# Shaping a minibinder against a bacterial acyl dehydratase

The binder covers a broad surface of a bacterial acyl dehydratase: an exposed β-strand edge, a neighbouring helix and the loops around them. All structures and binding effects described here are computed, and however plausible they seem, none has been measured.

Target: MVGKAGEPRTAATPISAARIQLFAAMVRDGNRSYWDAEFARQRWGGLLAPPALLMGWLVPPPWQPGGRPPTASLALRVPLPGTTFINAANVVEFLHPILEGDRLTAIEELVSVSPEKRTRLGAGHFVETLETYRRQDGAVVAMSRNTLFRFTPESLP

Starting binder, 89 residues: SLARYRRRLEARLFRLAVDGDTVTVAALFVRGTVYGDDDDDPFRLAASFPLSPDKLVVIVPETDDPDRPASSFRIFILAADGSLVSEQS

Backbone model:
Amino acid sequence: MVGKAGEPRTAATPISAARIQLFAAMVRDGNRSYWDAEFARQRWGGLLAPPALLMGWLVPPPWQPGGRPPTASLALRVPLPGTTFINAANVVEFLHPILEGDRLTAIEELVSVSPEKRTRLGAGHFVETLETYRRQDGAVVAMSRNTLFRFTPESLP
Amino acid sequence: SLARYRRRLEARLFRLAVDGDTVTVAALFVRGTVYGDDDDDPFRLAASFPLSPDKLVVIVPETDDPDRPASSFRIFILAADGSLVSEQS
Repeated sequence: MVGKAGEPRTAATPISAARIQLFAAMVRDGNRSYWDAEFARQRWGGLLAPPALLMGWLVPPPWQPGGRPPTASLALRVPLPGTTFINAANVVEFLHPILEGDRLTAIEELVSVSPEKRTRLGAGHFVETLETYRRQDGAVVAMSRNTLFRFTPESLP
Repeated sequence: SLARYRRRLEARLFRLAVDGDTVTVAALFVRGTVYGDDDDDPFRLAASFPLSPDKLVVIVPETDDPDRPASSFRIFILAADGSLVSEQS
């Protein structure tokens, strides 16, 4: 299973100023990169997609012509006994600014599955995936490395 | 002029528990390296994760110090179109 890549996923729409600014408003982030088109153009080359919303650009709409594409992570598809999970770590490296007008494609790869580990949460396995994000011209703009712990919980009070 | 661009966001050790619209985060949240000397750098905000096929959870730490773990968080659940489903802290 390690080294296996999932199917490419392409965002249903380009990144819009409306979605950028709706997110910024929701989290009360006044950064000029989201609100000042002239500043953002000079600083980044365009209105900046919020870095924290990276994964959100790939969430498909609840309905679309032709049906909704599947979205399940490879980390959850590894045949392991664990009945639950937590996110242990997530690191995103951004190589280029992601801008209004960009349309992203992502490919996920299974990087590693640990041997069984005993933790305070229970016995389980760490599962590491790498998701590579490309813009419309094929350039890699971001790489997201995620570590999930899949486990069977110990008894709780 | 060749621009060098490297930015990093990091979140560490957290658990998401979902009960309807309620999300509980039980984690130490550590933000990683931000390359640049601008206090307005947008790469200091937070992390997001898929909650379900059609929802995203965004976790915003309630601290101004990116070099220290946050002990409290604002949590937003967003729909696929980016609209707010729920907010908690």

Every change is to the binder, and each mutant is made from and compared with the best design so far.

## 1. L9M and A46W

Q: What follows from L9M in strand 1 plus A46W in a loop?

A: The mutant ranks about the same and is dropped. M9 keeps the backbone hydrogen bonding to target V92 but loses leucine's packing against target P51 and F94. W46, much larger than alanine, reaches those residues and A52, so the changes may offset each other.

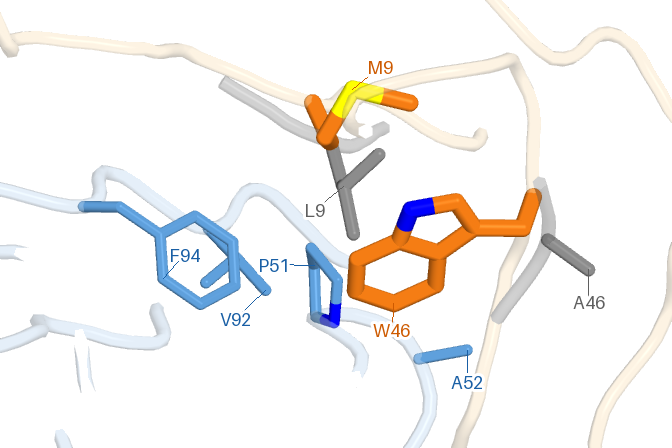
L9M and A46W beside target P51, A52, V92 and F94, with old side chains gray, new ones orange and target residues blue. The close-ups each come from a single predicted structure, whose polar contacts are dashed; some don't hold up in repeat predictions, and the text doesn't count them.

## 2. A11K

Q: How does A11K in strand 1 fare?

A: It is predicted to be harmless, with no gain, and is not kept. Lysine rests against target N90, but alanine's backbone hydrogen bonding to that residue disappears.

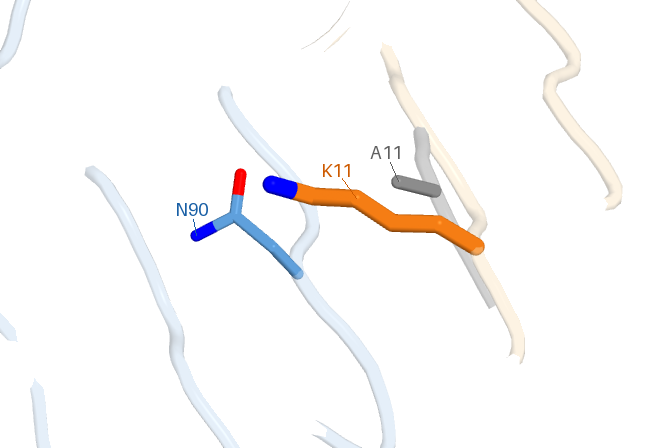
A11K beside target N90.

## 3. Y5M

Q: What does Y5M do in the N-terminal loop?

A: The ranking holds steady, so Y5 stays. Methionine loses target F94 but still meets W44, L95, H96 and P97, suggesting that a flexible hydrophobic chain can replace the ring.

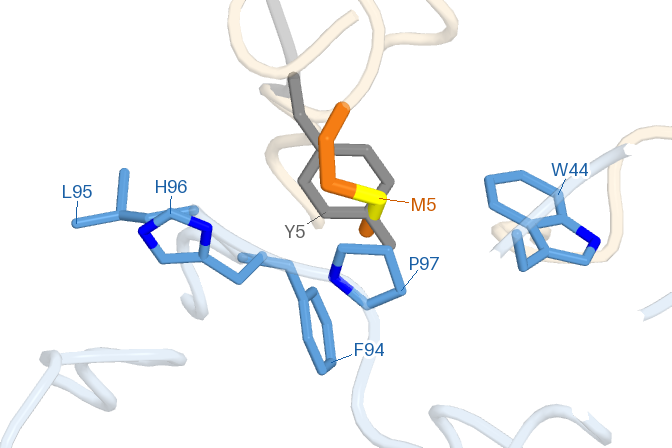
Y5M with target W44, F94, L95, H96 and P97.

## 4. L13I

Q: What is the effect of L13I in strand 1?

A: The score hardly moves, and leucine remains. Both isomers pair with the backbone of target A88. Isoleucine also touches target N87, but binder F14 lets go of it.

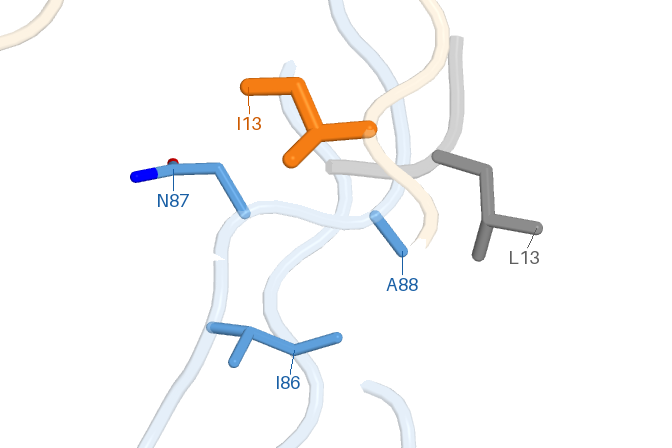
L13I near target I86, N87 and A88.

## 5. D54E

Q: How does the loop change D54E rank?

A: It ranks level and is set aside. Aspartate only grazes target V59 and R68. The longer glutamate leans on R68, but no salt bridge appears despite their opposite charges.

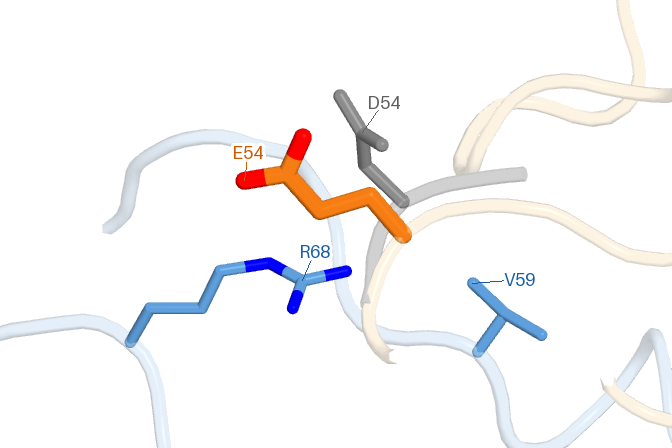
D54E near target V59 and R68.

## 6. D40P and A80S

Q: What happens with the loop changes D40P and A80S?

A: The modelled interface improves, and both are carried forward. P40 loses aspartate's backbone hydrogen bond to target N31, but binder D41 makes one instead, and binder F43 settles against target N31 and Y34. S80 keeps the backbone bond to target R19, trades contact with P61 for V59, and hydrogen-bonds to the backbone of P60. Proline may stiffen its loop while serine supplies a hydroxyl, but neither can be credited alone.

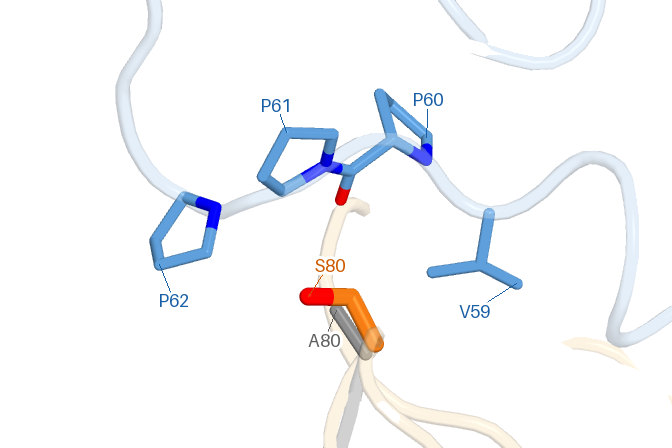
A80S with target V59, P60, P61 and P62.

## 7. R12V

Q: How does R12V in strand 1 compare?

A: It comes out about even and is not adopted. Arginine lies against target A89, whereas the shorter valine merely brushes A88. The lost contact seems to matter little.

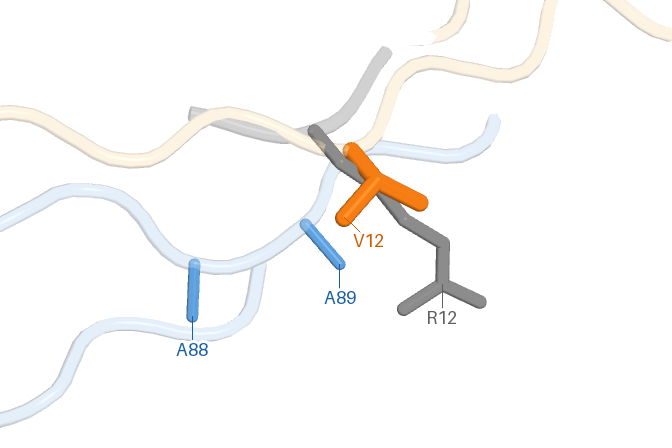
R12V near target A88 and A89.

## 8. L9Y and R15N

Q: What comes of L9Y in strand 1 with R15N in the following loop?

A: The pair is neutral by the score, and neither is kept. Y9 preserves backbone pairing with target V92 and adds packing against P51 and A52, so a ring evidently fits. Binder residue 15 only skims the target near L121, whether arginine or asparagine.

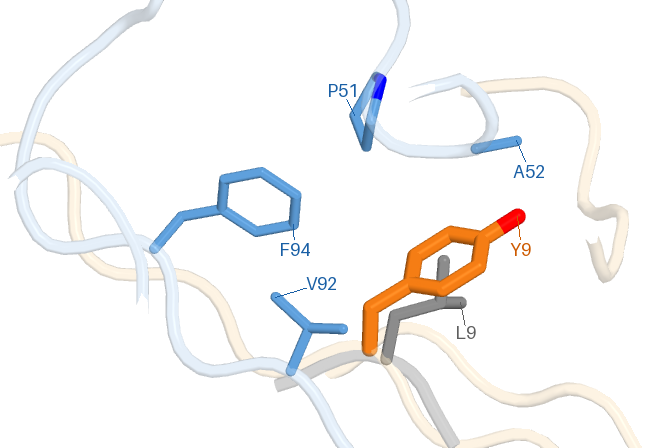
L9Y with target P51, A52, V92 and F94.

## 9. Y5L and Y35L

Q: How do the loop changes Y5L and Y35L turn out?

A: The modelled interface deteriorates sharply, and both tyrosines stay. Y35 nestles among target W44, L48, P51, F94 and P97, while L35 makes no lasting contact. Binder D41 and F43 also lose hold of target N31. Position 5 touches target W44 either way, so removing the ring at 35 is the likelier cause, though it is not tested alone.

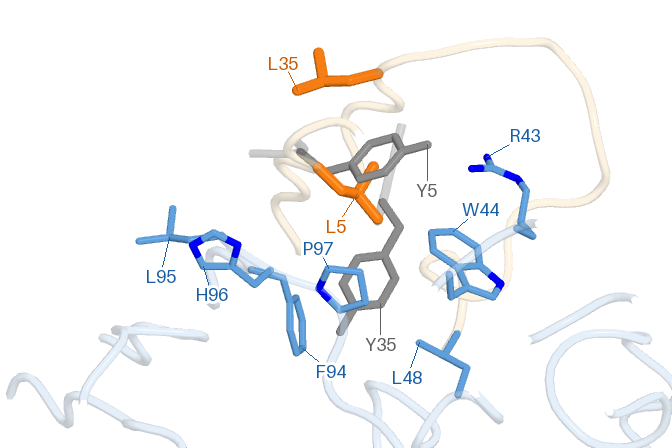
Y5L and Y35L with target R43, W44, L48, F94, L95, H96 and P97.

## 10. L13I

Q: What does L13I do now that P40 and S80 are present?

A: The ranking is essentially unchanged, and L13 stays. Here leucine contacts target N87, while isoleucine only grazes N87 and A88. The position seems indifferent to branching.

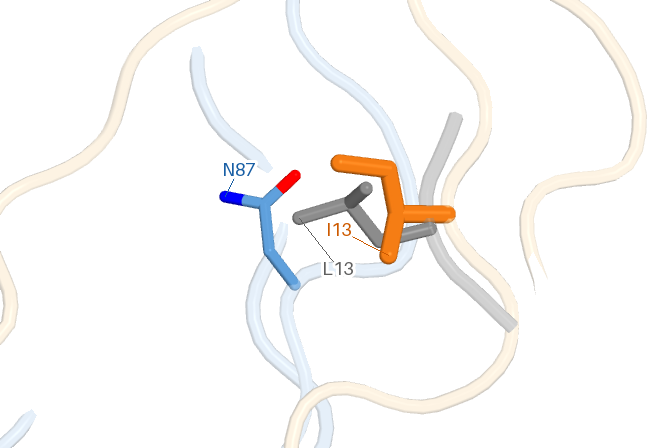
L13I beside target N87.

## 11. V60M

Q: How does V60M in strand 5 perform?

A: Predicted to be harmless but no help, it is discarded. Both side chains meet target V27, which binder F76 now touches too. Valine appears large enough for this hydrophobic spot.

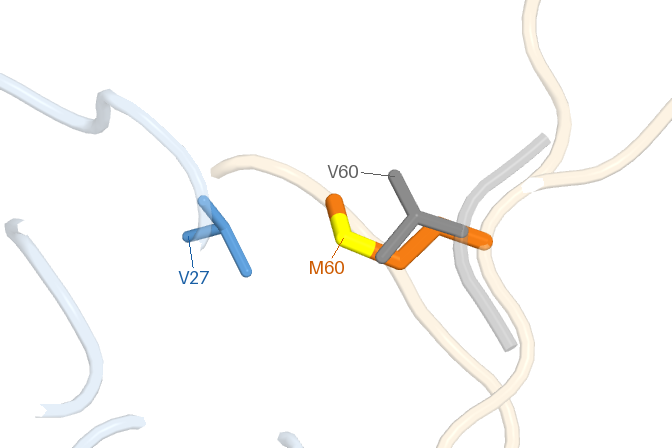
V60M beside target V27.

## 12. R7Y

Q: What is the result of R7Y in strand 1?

= = =

Would you give again, exactly, the lines in the data above that run from the line containing "## 6. D40P and A80S" to the line containing "Q: What does L13I"? Include both ends and no pictures.

*Response area:*
## 6. D40P and A80S

Q: What happens with the loop changes D40P and A80S?

A: The modelled interface improves, and both are carried forward. P40 loses aspartate's backbone hydrogen bond to target N31, but binder D41 makes one instead, and binder F43 settles against target N31 and Y34. S80 keeps the backbone bond to target R19, trades contact with P61 for V59, and hydrogen-bonds to the backbone of P60. Proline may stiffen its loop while serine supplies a hydroxyl, but neither can be credited alone.

A80S with target V59, P60, P61 and P62.

## 7. R12V

Q: How does R12V in strand 1 compare?

A: It comes out about even and is not adopted. Arginine lies against target A89, whereas the shorter valine merely brushes A88. The lost contact seems to matter little.

R12V near target A88 and A89.

## 8. L9Y and R15N

Q: What comes of L9Y in strand 1 with R15N in the following loop?

A: The pair is neutral by the score, and neither is kept. Y9 preserves backbone pairing with target V92 and adds packing against P51 and A52, so a ring evidently fits. Binder residue 15 only skims the target near L121, whether arginine or asparagine.

L9Y with target P51, A52, V92 and F94.

## 9. Y5L and Y35L

Q: How do the loop changes Y5L and Y35L turn out?

A: The modelled interface deteriorates sharply, and both tyrosines stay. Y35 nestles among target W44, L48, P51, F94 and P97, while L35 makes no lasting contact. Binder D41 and F43 also lose hold of target N31. Position 5 touches target W44 either way, so removing the ring at 35 is the likelier cause, though it is not tested alone.

Y5L and Y35L with target R43, W44, L48, F94, L95, H96 and P97.

## 10. L13I

Q: What does L13I do now that P40 and S80 are present?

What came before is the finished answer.